Il cipresso argentato (Cupressus arizonica) è una conifera sulla quale si insediano tra i parassiti di origine entomatica, principalmente l'afide Cynara cupressi, mentre tra le alterazioni di tipo fungino, ruolo purtroppo rilevante assume il cancro corticale (Seiridíum cardinale). Ovviamente, un esame diretto delle parti alterate ci permetterebbe una diagnosi più corretta e precisa quindi una rapida e mirata terapia. Le descriviamo, comunque, sperando di poterle essere di aiuto diagnostico, le caratteristiche dei sopracitati parassiti.

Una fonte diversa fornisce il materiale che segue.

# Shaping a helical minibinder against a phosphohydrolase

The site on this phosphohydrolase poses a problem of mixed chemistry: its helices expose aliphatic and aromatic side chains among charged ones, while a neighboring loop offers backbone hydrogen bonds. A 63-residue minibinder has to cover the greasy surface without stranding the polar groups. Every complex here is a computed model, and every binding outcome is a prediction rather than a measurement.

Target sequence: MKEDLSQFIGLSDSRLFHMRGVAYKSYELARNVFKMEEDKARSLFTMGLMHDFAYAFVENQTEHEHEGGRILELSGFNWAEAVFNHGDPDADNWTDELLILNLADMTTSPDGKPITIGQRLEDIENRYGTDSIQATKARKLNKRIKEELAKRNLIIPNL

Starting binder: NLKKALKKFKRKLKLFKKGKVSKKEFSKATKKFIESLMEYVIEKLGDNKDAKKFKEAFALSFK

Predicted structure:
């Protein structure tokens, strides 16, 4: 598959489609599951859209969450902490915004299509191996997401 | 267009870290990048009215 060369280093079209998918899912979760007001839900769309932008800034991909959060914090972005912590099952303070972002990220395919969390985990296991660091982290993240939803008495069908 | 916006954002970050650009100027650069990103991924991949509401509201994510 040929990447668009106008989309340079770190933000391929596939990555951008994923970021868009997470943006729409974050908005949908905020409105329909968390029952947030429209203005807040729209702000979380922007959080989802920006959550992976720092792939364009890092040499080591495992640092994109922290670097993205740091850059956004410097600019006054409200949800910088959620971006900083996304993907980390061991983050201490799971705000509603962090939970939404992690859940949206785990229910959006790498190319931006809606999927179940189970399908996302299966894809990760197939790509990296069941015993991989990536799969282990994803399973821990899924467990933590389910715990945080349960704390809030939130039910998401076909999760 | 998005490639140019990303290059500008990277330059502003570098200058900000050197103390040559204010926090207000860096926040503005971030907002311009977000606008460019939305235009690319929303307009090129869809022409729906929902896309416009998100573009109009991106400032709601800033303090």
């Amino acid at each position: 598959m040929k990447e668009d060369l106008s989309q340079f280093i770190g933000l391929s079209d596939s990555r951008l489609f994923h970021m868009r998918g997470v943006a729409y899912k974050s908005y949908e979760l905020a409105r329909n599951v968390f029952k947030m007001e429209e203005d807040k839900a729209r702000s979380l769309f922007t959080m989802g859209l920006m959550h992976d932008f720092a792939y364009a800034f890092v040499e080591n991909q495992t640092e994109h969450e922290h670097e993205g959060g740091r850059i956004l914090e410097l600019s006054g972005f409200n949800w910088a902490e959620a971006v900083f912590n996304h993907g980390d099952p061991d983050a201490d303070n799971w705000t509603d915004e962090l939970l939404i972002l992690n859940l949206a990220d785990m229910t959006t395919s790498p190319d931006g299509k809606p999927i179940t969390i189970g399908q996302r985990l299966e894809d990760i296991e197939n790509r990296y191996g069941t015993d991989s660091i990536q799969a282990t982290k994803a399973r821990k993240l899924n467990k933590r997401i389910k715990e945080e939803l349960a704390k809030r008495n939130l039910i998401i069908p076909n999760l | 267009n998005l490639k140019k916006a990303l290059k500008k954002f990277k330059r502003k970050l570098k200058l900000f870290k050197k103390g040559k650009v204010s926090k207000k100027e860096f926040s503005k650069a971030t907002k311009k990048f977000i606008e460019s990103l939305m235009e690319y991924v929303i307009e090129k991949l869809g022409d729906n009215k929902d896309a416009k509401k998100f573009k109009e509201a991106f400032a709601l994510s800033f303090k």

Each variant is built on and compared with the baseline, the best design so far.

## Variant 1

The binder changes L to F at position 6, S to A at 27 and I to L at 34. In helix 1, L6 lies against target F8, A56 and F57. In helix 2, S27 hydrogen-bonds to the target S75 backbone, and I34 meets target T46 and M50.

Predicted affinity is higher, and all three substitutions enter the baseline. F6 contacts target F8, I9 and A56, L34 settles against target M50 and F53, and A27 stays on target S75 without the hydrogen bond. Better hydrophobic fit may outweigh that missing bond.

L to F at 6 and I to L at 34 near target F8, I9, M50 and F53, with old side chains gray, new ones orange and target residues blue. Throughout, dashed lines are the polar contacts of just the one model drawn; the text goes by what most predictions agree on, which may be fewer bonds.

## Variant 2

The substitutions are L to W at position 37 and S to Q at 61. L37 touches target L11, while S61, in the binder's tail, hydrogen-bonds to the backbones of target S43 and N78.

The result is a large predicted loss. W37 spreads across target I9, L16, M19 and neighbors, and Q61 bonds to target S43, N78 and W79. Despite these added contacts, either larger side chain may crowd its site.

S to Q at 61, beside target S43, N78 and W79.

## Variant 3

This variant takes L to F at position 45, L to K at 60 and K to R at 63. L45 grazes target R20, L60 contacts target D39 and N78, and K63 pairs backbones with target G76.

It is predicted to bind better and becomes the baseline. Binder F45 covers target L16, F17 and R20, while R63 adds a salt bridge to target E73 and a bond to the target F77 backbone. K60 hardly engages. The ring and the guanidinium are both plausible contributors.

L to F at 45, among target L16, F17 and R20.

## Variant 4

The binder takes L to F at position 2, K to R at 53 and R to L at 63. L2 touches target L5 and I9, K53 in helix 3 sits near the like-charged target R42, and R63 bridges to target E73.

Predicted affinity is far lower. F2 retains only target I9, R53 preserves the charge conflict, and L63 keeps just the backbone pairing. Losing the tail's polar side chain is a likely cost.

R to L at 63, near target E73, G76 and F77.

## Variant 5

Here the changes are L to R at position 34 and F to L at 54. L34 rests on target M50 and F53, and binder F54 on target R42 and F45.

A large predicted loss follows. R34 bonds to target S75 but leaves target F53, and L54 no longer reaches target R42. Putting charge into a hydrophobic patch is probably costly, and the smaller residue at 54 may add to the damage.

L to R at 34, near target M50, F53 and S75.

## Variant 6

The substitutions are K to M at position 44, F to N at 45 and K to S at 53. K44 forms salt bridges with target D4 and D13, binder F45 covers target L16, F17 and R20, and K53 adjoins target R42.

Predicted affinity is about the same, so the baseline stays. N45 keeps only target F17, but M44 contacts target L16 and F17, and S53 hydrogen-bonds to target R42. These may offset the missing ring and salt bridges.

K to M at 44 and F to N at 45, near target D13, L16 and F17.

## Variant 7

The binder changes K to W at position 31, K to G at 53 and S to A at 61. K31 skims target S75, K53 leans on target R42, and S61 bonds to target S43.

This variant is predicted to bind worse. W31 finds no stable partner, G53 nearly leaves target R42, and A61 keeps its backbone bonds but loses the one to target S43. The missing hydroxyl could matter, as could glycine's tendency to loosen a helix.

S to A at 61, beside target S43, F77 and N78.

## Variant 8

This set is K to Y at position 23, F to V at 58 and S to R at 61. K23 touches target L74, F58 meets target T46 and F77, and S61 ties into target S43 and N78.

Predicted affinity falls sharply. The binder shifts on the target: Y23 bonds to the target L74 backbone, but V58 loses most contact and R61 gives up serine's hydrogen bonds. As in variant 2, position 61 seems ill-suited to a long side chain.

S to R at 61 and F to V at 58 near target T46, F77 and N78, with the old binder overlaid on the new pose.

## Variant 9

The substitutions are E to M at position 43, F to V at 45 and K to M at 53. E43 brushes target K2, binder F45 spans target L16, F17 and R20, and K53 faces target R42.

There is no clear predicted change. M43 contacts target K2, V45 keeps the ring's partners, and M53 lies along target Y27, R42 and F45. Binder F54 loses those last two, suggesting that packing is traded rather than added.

Il cipresso "Bolgheri" brevettato dal Cnr per la resistenza al cancro

La Cynara cupressi è un afide lacnide il quale per effetto della sottrazione della linfa dai tessuti vegetali e per la presenza di sostanze tossiche negli stessi, provoca l'arrossamento e il disseccamento vegetativo della parte interna della pianta estendendosi poi all'intera chioma. Le piante colpite finiscono per disseccare completamente ad eccezione della parte alta dove si possono osservare eventuali ricacci vegetativi. Al fine di contrastare la pericolosità di questi afidi è necessaria una attenta sorveglianza delle piante dalla fine inverno – inizio primavera, in concomitanza delle nuove emissioni vegetative e della conseguente ricostituzione delle popolazioni afidiche. In genere è sufficiente un solo intervento nelle parti interne della pianta dove l'insetto si trova ben riparato con principi attivi a base di pirimicarb o acefate o etiofencarb o deltametrína.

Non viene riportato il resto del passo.